The lawsuit kicks off one of the largest legal clashes in Wall Street history, involving one of the world’s most colorful entrepreneurs in a case that will instigate determined contract language.
On Friday, Musk said he ended the deal because Twitter violated the agreement by not responding to requests for information about fake or spam accounts on the platforms, which is fundamental to his business performance.
Musk, the CEO of electric vehicle maker Tesla, did not immediately respond to a request for comment.
The lawsuit accused Musk of “a long list” of merger agreement violations that “banned Twitter and his company.”

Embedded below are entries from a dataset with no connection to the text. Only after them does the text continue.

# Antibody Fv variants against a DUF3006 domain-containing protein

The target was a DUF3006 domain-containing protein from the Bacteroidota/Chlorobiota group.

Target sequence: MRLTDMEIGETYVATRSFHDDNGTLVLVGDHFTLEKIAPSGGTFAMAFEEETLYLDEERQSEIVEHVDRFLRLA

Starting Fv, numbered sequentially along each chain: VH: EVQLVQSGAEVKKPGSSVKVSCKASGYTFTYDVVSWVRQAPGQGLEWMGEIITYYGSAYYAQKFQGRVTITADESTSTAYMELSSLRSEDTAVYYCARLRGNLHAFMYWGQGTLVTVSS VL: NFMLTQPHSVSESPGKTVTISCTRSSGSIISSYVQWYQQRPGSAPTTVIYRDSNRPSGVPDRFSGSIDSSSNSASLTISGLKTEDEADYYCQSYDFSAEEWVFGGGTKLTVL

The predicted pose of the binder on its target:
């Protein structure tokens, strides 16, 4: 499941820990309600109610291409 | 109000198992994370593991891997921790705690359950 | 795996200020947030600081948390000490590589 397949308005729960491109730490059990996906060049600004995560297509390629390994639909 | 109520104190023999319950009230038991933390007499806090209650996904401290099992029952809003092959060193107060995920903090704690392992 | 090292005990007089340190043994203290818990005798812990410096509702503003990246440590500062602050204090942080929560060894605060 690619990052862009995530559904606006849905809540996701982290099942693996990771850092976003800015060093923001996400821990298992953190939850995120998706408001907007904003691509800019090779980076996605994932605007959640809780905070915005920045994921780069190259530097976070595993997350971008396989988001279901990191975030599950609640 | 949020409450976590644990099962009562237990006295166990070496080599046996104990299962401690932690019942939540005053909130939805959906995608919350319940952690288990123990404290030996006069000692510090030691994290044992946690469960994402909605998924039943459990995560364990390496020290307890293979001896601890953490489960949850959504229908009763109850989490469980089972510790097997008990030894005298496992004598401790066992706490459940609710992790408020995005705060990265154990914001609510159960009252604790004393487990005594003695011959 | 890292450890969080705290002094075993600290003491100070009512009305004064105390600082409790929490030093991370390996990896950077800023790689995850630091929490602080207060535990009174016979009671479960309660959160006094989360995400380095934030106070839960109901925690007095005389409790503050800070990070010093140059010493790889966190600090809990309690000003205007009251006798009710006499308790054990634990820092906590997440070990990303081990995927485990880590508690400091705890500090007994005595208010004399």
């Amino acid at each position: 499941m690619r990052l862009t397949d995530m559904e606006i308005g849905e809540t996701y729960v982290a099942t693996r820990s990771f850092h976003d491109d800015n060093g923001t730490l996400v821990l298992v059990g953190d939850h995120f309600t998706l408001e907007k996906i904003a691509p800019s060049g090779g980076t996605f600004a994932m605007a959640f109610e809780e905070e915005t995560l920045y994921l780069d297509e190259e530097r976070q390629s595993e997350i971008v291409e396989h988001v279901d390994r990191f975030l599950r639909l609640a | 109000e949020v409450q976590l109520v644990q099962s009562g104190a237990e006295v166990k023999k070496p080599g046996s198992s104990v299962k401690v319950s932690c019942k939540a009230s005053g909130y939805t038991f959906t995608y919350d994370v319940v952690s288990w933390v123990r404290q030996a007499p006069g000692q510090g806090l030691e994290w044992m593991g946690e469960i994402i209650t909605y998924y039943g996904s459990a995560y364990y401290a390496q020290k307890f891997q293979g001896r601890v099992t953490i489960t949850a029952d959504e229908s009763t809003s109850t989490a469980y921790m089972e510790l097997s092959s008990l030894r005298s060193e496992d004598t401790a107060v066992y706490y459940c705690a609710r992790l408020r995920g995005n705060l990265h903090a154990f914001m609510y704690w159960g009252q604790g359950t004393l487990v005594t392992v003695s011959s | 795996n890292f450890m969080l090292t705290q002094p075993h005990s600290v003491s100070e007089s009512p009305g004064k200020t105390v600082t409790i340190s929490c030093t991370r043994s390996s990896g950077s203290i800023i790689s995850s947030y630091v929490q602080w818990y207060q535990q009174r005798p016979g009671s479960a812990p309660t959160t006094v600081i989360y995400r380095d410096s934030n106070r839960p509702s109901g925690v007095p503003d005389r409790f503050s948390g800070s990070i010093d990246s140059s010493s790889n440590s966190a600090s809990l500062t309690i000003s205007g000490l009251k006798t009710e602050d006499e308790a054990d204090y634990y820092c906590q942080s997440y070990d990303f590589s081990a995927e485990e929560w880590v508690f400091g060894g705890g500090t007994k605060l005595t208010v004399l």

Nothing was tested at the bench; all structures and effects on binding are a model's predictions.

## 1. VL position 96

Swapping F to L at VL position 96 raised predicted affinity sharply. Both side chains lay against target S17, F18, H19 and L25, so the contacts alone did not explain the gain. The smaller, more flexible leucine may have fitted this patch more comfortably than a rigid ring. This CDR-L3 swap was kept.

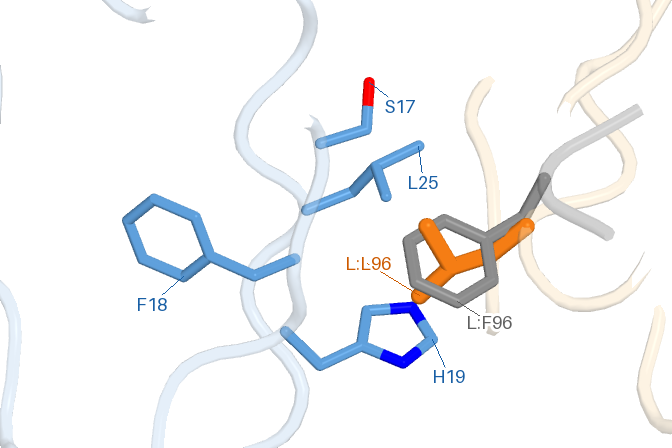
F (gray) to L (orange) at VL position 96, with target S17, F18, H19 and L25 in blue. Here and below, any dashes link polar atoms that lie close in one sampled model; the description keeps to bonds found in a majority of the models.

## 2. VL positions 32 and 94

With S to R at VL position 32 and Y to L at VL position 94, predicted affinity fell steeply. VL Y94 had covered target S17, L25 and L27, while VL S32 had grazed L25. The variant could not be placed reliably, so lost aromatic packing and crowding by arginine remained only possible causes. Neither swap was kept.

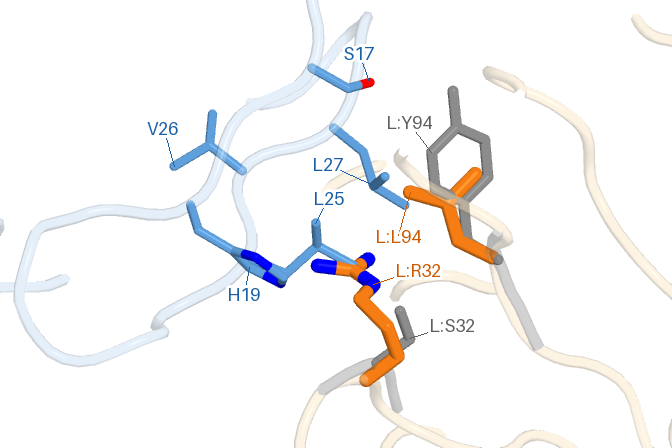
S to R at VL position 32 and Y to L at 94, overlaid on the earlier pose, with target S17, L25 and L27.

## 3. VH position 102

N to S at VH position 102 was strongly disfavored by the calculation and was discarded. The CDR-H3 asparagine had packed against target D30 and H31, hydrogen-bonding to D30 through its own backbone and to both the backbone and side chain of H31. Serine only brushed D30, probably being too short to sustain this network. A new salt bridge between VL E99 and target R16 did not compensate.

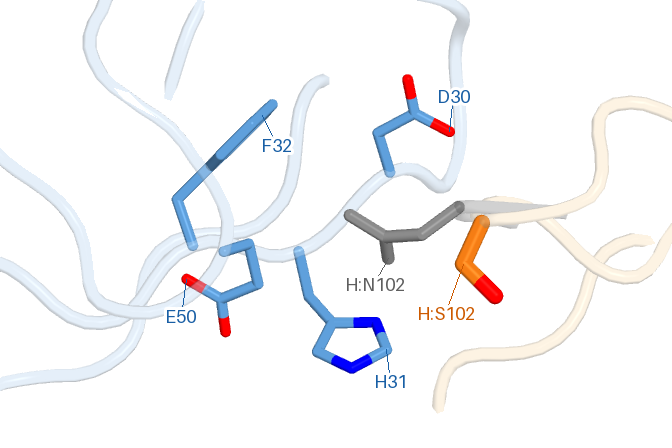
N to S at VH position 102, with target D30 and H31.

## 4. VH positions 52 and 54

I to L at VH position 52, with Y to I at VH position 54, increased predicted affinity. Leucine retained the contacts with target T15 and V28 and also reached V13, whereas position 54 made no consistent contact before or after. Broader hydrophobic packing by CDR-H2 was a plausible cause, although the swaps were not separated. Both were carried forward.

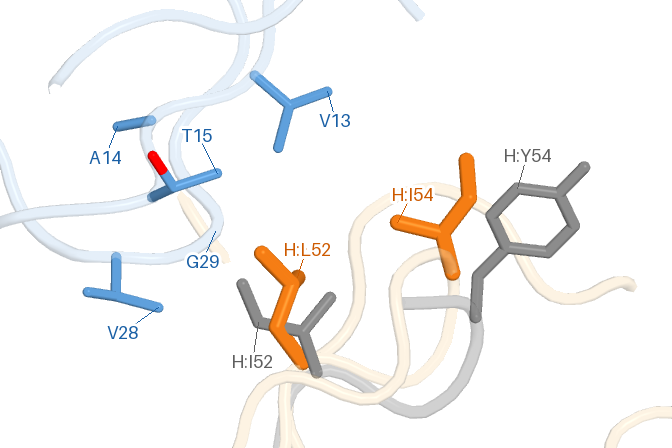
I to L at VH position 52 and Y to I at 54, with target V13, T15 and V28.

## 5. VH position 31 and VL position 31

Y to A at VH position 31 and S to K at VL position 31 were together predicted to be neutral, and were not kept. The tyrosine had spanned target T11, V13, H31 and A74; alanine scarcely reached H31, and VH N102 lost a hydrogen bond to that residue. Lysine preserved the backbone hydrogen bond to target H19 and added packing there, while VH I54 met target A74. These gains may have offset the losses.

Shares of the social media platform closed at $34.06 on Tuesday, up 4.3%, but sharply below the levels above $50 where it traded when the deal was accepted by Twitter’s board in late April.
Musk said he was terminating the merger due to lack of information about spam accounts and inaccurate statements that he said amounted to a “material adverse event.”
He also said the departures of executives amounted to not doing business in the normal way, as Twitter was required to do.
Twitter said it had negotiated to remove language from the merger agreement that would have made such layoffs a violation of the normal course of business.
Twitter called the reasons cited by Musk a “pretext” that had no merit and said his decision to walk away had more to do with a stock market decline, particularly for technology stocks.
Shares of Tesla, the main source of Musk’s fortune, have lost 30% of its value since the deal was announced and closed Tuesday for $699.21 dollars.